*** Opening PROVIDED INFORMATION ***

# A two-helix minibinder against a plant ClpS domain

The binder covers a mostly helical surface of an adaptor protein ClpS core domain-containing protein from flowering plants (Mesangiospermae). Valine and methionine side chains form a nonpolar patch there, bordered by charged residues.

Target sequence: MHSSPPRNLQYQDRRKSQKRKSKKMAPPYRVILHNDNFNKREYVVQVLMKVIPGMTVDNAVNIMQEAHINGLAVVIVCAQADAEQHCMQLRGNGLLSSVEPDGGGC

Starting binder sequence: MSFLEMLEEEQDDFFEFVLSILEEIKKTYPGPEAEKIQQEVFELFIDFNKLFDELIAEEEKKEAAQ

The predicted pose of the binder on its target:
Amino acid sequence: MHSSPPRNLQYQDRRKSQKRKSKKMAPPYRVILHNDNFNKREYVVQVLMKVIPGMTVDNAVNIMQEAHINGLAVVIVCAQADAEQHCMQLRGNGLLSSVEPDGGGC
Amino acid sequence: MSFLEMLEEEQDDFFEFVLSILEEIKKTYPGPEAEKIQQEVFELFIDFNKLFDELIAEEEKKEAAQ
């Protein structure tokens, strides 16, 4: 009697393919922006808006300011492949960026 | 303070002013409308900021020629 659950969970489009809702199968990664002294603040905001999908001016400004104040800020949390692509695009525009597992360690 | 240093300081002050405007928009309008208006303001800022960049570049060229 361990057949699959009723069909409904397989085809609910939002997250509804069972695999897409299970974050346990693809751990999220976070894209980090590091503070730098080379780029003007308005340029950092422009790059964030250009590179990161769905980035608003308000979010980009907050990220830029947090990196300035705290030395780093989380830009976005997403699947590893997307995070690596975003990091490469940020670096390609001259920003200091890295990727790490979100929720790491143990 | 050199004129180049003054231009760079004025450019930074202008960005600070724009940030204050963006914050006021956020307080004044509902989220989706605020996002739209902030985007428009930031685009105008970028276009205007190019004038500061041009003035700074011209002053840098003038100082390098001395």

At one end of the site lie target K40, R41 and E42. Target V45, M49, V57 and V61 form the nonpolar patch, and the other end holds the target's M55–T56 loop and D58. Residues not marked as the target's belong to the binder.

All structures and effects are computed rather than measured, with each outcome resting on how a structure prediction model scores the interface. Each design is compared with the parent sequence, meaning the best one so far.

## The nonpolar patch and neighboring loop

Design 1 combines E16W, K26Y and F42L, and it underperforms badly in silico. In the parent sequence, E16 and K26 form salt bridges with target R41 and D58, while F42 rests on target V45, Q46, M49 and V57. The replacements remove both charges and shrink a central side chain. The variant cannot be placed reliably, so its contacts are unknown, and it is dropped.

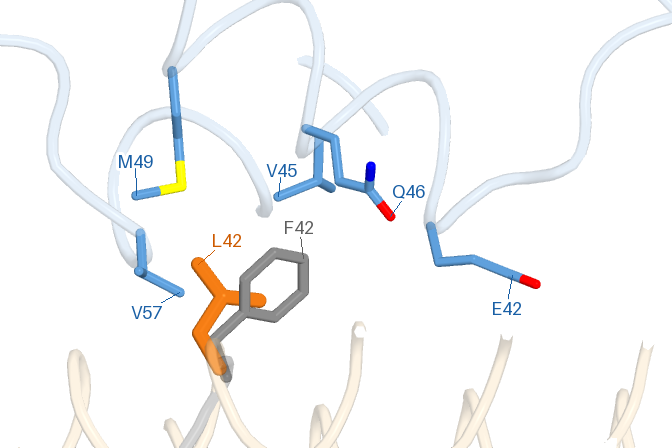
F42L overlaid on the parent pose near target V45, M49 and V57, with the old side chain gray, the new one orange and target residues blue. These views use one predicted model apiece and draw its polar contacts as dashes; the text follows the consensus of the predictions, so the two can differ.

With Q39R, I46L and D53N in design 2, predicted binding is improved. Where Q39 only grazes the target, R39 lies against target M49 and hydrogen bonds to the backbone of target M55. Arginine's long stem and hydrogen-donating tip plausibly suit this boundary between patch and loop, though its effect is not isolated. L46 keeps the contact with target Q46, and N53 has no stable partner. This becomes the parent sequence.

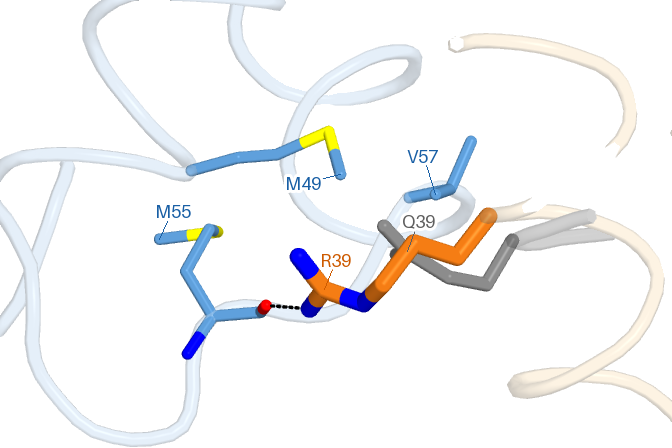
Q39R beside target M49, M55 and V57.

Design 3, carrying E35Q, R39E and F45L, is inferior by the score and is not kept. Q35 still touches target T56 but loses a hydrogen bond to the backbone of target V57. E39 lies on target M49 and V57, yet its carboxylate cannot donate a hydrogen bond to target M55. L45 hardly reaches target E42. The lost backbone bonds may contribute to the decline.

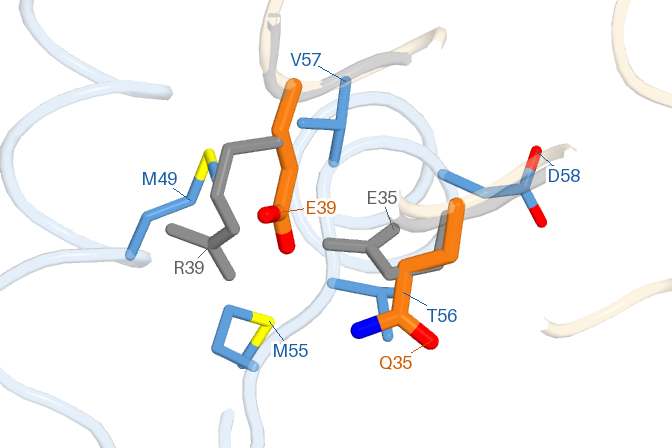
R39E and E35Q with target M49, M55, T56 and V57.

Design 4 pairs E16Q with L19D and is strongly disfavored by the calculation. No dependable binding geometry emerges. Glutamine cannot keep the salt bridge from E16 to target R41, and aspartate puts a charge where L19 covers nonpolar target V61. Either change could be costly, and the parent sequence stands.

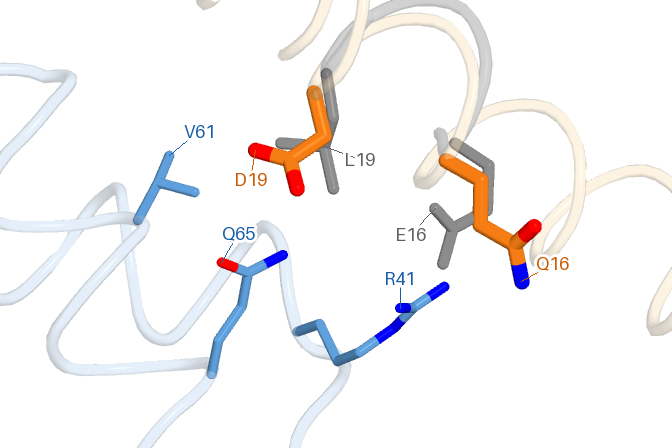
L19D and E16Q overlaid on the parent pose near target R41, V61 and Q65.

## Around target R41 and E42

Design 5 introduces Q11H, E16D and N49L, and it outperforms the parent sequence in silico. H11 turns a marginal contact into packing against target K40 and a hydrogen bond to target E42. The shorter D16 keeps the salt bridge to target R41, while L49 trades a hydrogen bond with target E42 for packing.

*** Closing PROVIDED INFORMATION ***

ACTIVITY ▸
Go through the records and copy each line with "acid" in it.

ANSWER AREA ▸
Amino acid sequence: MHSSPPRNLQYQDRRKSQKRKSKKMAPPYRVILHNDNFNKREYVVQVLMKVIPGMTVDNAVNIMQEAHINGLAVVIVCAQADAEQHCMQLRGNGLLSSVEPDGGGC
Amino acid sequence: MSFLEMLEEEQDDFFEFVLSILEEIKKTYPGPEAEKIQQEVFELFIDFNKLFDELIAEEEKKEAAQ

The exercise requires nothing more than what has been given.